Nolan Ryan’s 7th no-no.
I was at the opening of the first Scottish Parliament in 292 years. Not in the chamber you understand, but in the street outside.
Also, though it’s not tremendously well known, what we participated in in Thailand last year was something very significant. I think in years to come it will attain some kind of “legendary” status. It was significant enough that someone made a documentary about it, that is now playing at international film festivals.
Almost forgot, I was in Atlanta for the Olympics, had just left Centennial Park and was on the balcony of my hotel 4 or 5 blocks away watching the street crowds when the bomb exploded. I heard it quite distinctly and could easily see the tower where it exploded. We sent that evening’s pictures to the FBI in case they contained any clues.
I shook hands with Jesse Jackson on a whistle stop in Great Falls Montana. I think this would have been one of his last runs at the presidency. I think I was 7. Got a standing ovation that night too. I wasn’t sure what the deal was, I didn’t know if he was just coming to talk, or if he was running for president. He was doing question and answer, and I raised my hand.
He came over, and asked me what my question was. I asked him “Are you running for president?” He laughed (as did everyone else there) and asked me if I thought he should. “Absolutely!” I replied.
Standing o. He beamed and shook my hand. It was pretty cool, though I wouldn’t vote for the guy if you paid me now. I was young!
I was there the night Cal Ripken played in #2130.
I was in London during Princess Diana’s funeral, and watched the funeral procession go by. Didn’t get to see much because there were so many people, but we did see the casket go by.
I helped tear down the Berlin Wall, does that count.
Even if it was about 3 weeks after the TV cameras left?
Even if it doesn’t count, I still have a box full of little pieces of concrete that I know came from the Berlin Wall because I chiseled them off myself.
I was in the audience at Milwaukee’s Summerfest the night George Carlin was arrested for using the Seven Words You Can’t Say on Television.
I watched Ike’s first inaugural parade from atop the Evening Star building where my dad worked.

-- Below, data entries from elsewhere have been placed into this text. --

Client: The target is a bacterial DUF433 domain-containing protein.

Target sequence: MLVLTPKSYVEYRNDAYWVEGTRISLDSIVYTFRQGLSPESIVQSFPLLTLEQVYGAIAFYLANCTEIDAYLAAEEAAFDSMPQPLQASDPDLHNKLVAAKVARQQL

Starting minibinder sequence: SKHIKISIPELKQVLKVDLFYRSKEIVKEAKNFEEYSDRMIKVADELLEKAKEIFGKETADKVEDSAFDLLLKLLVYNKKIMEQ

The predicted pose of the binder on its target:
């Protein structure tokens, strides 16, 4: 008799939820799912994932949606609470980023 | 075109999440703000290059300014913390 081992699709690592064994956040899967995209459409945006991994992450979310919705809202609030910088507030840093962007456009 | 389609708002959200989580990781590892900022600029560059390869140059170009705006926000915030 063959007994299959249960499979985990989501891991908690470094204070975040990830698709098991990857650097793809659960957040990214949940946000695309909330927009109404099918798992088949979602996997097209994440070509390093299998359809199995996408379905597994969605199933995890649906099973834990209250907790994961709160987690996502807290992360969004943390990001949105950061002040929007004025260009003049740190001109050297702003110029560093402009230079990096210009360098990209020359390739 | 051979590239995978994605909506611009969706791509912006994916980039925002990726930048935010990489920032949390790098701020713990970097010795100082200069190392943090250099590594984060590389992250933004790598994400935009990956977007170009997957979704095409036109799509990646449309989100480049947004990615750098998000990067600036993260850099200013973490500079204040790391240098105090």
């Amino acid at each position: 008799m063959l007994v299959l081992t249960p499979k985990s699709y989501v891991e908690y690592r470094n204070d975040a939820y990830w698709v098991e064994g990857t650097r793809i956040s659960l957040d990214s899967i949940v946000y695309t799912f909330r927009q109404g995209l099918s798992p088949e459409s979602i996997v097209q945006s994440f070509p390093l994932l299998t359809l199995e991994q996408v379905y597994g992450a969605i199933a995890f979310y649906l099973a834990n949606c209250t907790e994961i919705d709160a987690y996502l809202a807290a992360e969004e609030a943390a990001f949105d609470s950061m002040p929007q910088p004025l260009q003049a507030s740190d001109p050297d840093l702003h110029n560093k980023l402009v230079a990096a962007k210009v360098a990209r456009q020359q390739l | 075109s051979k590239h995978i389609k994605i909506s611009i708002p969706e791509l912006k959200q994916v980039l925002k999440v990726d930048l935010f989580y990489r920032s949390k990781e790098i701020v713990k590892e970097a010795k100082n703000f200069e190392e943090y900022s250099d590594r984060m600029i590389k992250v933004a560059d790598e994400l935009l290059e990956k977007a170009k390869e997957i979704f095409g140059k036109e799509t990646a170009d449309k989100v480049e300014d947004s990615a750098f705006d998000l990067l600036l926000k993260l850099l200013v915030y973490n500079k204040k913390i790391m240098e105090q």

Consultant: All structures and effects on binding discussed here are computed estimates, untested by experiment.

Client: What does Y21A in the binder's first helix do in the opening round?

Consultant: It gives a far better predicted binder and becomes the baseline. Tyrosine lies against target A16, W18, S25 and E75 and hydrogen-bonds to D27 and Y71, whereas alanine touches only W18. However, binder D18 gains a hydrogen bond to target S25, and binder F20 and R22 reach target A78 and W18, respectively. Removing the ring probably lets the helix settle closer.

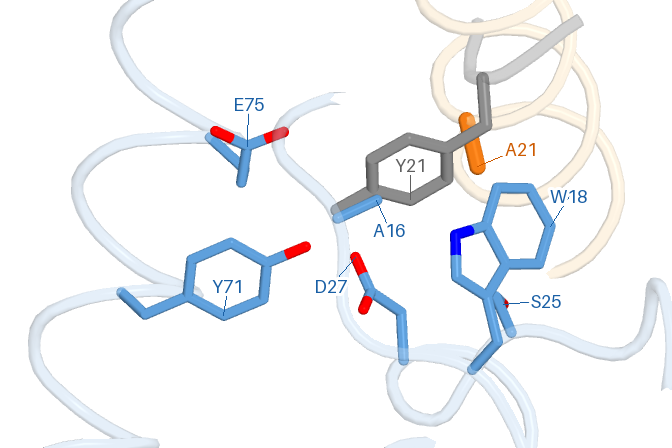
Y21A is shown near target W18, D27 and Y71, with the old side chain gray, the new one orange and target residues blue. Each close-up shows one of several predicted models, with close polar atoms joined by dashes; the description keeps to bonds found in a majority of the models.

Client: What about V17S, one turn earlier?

Was in the crowd when Martin Luther King spoke at the March on Washington, 1963.
Marched again in Washington in 1969 with a few people against the Viet Nam War.
I watched the launch of the first astronauts who landed on the moon…I was very close (comparitively) to the launch pad, and remember the awesome roar of the launch and the shaking ground as the moon shot rose from the pad. Wow!..
I watched the first free flight of the Space Shuttle Enterprise, and I was standing on the edge of the dry lakebed when the first Shuttle returned from space. (And I have some super-8 footage of it somewhere.)
I saw the flames from the L.A. riots after the Rodney King beating verdict
And of course I experienced the Northridge Quake firsthand. (I actually got out of bed for that one.)
I saw (from my dads shoulder) president Kennedy’s funeral…
I saw Roberto Clemente hit his 3000 hit…
I was part of the US evacuation of Lebanon in 1982.
In the navy I saw thing that sould, but will never be, part of history.
I, like millions others, watched WTC 1&2 fall…like a few others i also saw WTC subcum.